Why This Matters During Trial

Here is where this setup really pays off. As the trial progresses, things change. A witness who testified earlier says something unexpected. A new document gets admitted that was not in the original trial plan. Opposing counsel pursues a line of argument you did not fully anticipate. Your examination plan for an upcoming witness needs to adapt.

With a witness-level Review Table already in place, you can quickly add new documents (like a transcript from earlier that day) and run updated queries to see how the new information intersects with that witness's existing documentary record. You can add a new column asking the AI to identify connections between the morning's testimony and your upcoming witness's prior statements. You can sort and filter the results to zero in on what matters most given the trial's current trajectory.

In other words, you are not starting from scratch every time the trial takes a turn. You have a living, structured analytical tool for each witness that evolves as the trial does. The AI handles the brute-force document analysis, and you focus on the strategic decisions about what to do with the results.

An Example in Action

Imagine you are preparing for the cross-examination of the defendant's CFO, scheduled for tomorrow afternoon. You have a Review Table loaded with the CFO's deposition transcript, relevant financial records, board meeting minutes she attended, and her email correspondence from the relevant period.

This morning, the defendant's CEO testified and made several statements about the company's financial projections that seem inconsistent with what the CFO said at her deposition. You add today's CEO transcript to the CFO's Review Table project and run a new column:

Identify any statements in this transcript that are inconsistent with, or in tension with, the CFO's deposition testimony.
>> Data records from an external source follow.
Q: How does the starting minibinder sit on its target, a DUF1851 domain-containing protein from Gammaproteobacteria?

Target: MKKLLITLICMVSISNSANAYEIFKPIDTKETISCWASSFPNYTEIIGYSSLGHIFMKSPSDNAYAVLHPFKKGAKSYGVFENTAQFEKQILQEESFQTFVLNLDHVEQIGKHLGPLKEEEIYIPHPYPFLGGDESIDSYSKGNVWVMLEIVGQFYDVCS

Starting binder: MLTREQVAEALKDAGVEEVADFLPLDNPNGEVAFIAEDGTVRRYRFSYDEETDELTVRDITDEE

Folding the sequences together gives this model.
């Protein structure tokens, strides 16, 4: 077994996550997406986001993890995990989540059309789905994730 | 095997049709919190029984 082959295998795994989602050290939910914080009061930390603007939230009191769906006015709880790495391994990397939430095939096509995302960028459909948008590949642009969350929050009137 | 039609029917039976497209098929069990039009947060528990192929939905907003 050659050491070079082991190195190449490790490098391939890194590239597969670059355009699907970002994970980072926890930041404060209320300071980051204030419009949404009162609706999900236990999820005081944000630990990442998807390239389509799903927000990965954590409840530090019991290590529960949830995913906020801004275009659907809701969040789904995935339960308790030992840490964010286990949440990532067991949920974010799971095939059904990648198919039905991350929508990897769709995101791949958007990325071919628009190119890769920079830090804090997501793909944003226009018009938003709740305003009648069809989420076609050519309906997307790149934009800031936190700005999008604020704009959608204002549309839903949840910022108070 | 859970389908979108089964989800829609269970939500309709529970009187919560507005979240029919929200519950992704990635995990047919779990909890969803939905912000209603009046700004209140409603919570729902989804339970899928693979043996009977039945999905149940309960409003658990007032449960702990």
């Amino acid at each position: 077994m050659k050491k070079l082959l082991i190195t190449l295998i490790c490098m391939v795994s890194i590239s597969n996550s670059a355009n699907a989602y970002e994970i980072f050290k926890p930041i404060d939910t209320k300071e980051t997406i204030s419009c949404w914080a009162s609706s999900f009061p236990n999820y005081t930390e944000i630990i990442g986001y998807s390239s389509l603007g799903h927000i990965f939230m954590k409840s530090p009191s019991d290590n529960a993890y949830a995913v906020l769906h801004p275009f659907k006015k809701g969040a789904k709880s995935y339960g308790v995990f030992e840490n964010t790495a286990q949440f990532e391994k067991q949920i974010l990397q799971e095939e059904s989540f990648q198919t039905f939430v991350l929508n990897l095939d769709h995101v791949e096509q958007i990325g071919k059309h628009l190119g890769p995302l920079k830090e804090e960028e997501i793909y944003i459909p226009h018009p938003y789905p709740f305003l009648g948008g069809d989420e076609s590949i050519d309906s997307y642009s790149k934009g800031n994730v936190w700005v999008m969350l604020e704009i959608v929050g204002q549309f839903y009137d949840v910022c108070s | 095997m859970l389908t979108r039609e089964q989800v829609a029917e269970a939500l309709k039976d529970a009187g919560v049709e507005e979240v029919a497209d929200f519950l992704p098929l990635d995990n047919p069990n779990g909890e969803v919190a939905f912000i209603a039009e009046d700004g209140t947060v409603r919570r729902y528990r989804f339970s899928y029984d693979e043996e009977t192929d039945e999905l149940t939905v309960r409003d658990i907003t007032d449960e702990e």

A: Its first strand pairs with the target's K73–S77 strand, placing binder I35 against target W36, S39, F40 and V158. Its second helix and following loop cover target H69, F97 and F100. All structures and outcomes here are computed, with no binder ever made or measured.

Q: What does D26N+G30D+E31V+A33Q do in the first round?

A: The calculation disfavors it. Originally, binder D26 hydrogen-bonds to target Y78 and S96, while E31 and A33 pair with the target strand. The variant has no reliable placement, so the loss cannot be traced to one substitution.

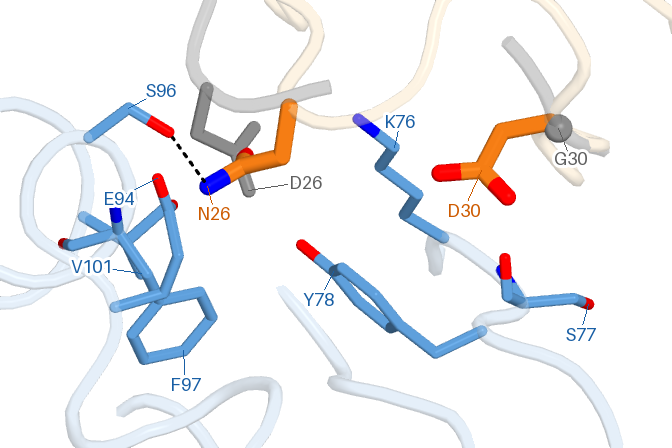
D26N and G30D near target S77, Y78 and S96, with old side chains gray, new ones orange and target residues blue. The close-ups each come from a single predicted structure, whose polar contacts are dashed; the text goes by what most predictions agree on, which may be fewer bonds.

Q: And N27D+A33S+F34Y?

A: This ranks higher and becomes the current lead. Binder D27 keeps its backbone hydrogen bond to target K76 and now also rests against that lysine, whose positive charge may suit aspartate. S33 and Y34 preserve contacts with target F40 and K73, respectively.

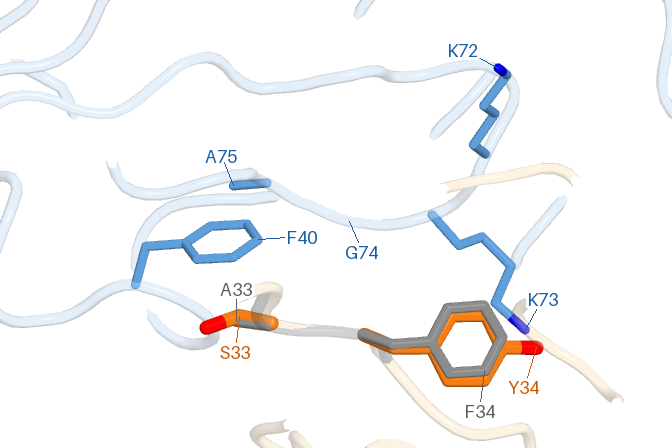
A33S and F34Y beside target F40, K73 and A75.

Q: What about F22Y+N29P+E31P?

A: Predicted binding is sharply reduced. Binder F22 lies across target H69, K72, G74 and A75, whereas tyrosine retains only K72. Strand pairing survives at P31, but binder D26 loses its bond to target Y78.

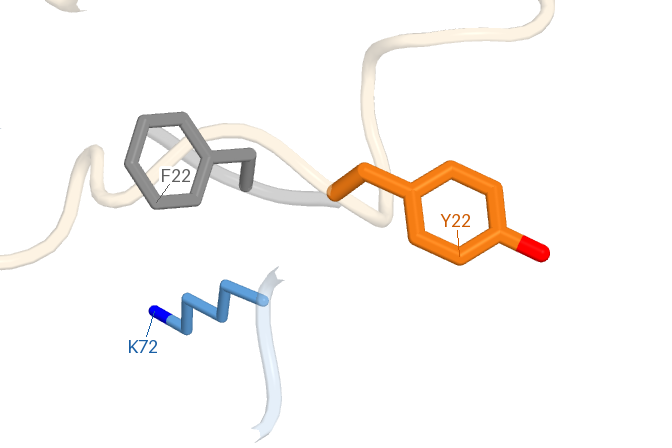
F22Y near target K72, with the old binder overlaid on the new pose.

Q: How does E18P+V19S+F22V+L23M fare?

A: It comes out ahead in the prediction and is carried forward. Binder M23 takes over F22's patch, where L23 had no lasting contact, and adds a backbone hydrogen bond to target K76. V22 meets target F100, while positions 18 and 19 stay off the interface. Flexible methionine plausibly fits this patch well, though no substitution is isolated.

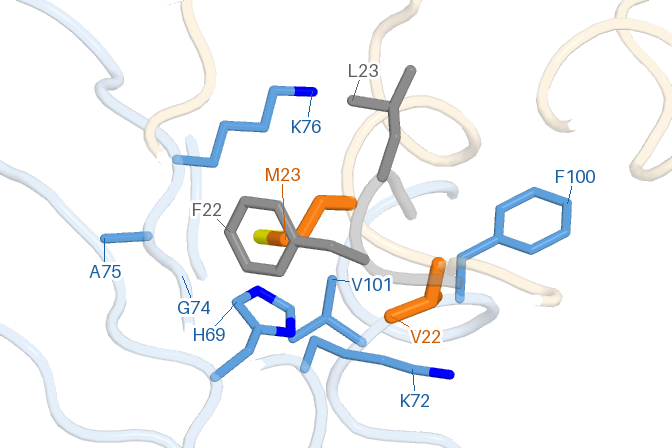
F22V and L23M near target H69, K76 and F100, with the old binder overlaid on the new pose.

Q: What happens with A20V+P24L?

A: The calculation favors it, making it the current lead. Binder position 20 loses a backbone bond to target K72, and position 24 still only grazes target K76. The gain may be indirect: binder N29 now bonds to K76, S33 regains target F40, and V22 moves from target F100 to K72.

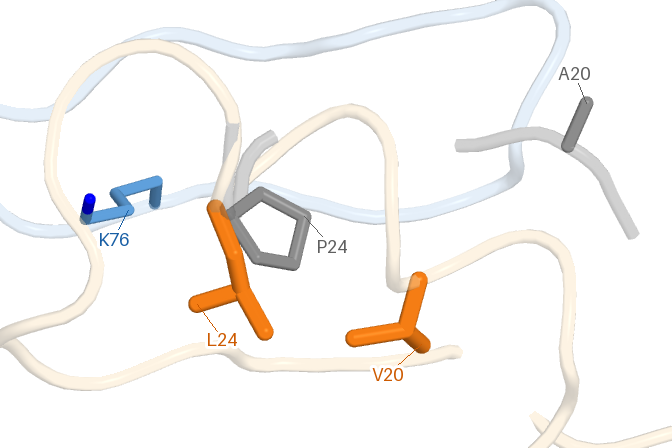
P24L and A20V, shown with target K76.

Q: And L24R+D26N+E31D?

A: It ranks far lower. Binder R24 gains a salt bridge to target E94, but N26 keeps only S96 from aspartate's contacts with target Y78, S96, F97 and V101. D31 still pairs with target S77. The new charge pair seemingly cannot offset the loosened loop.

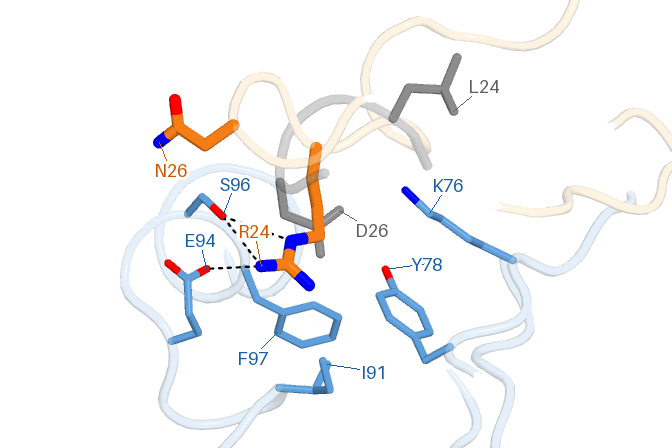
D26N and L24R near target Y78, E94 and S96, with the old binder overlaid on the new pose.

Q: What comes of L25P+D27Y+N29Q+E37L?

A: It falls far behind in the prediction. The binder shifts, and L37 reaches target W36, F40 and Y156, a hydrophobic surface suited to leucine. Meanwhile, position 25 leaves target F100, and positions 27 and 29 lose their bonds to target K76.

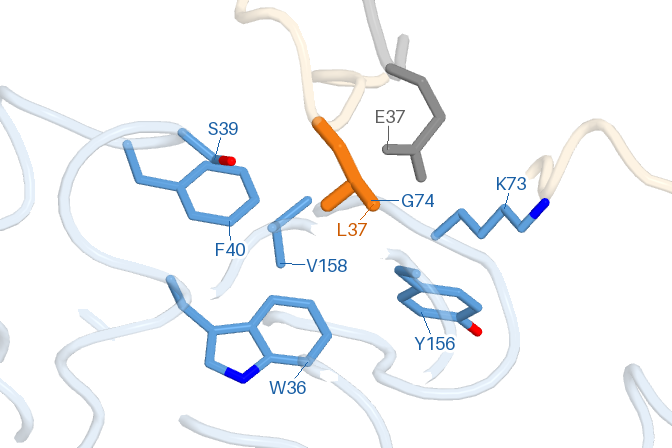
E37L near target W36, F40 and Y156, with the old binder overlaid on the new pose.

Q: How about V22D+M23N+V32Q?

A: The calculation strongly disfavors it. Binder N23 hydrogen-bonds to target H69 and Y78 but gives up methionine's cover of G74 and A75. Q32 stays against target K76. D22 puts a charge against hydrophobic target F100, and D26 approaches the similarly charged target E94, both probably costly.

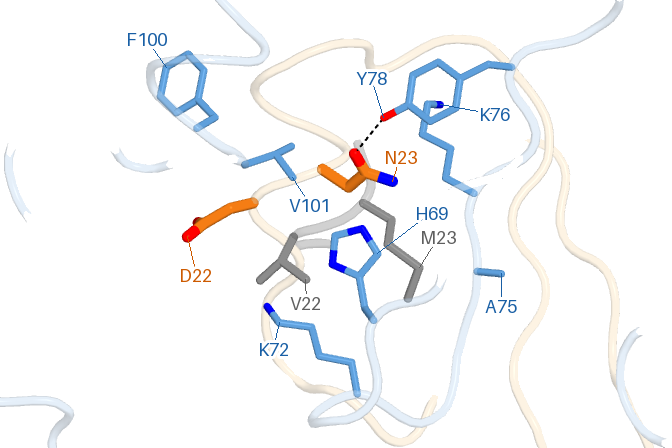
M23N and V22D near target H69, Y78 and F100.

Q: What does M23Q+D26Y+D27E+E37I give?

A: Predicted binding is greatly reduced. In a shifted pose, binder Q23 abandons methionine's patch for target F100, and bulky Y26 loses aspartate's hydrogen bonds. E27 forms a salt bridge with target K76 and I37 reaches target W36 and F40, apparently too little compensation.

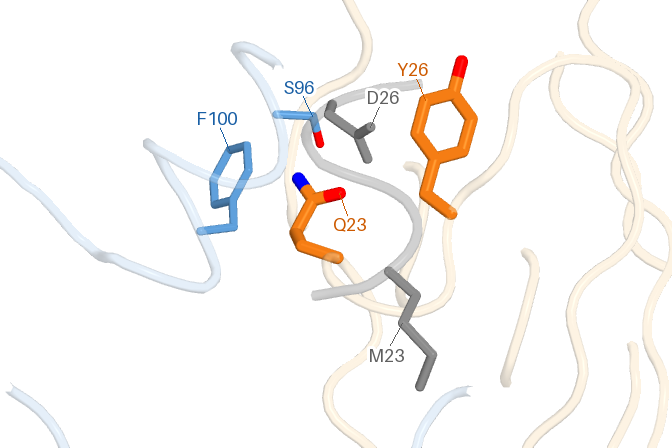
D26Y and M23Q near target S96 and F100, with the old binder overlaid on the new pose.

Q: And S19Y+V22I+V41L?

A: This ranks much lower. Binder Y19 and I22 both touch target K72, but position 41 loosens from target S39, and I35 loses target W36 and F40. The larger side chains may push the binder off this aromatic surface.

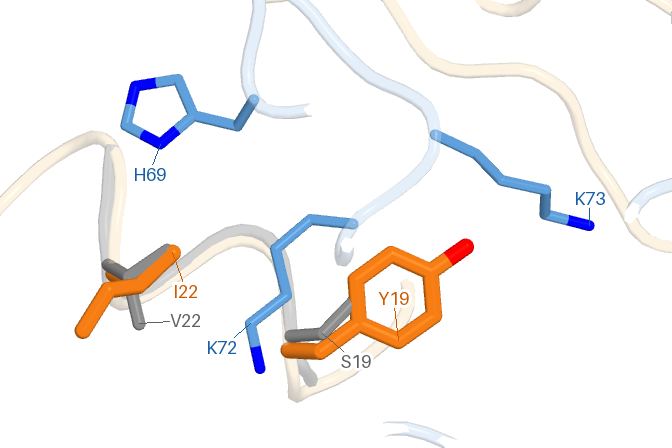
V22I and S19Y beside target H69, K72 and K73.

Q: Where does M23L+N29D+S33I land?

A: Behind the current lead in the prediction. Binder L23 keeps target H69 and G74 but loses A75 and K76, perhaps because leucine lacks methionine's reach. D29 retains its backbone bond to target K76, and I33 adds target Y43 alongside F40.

For each, provide the specific page references from both transcripts.

A few minutes later, you have a structured comparison showing exactly where the CEO's testimony diverges from the CFO's prior statements, with specific citations you can use during cross-examination. That kind of analysis might have taken hours to compile manually.


Putting It All Together

Stepping back, here is why these document projects matter so much during trial.

Trial is fast. Decisions get made in hallways, in whispered conversations at counsel table, and during short breaks throughout the day. There is a real advantage if you can find the right document, the right quote, or the right inconsistency in minutes rather than hours.

The setup described here is not technically sophisticated, and it does not require complex prompting or deep expertise in AI tools. It's just a matter of discipline to load your documents into organized projects before and during trial so they are ready when you need them.

To summarize the playbook:

Transcript Project. Upload each day's transcript as it becomes available. Use it to search for testimony, track themes across witnesses, and identify inconsistencies in real time.

Witness-Level Review Tables. For each key witness, build a structured analytical project with their relevant documents and defined query columns. Update it as the trial progresses to keep your examination strategy aligned with how the case is actually unfolding.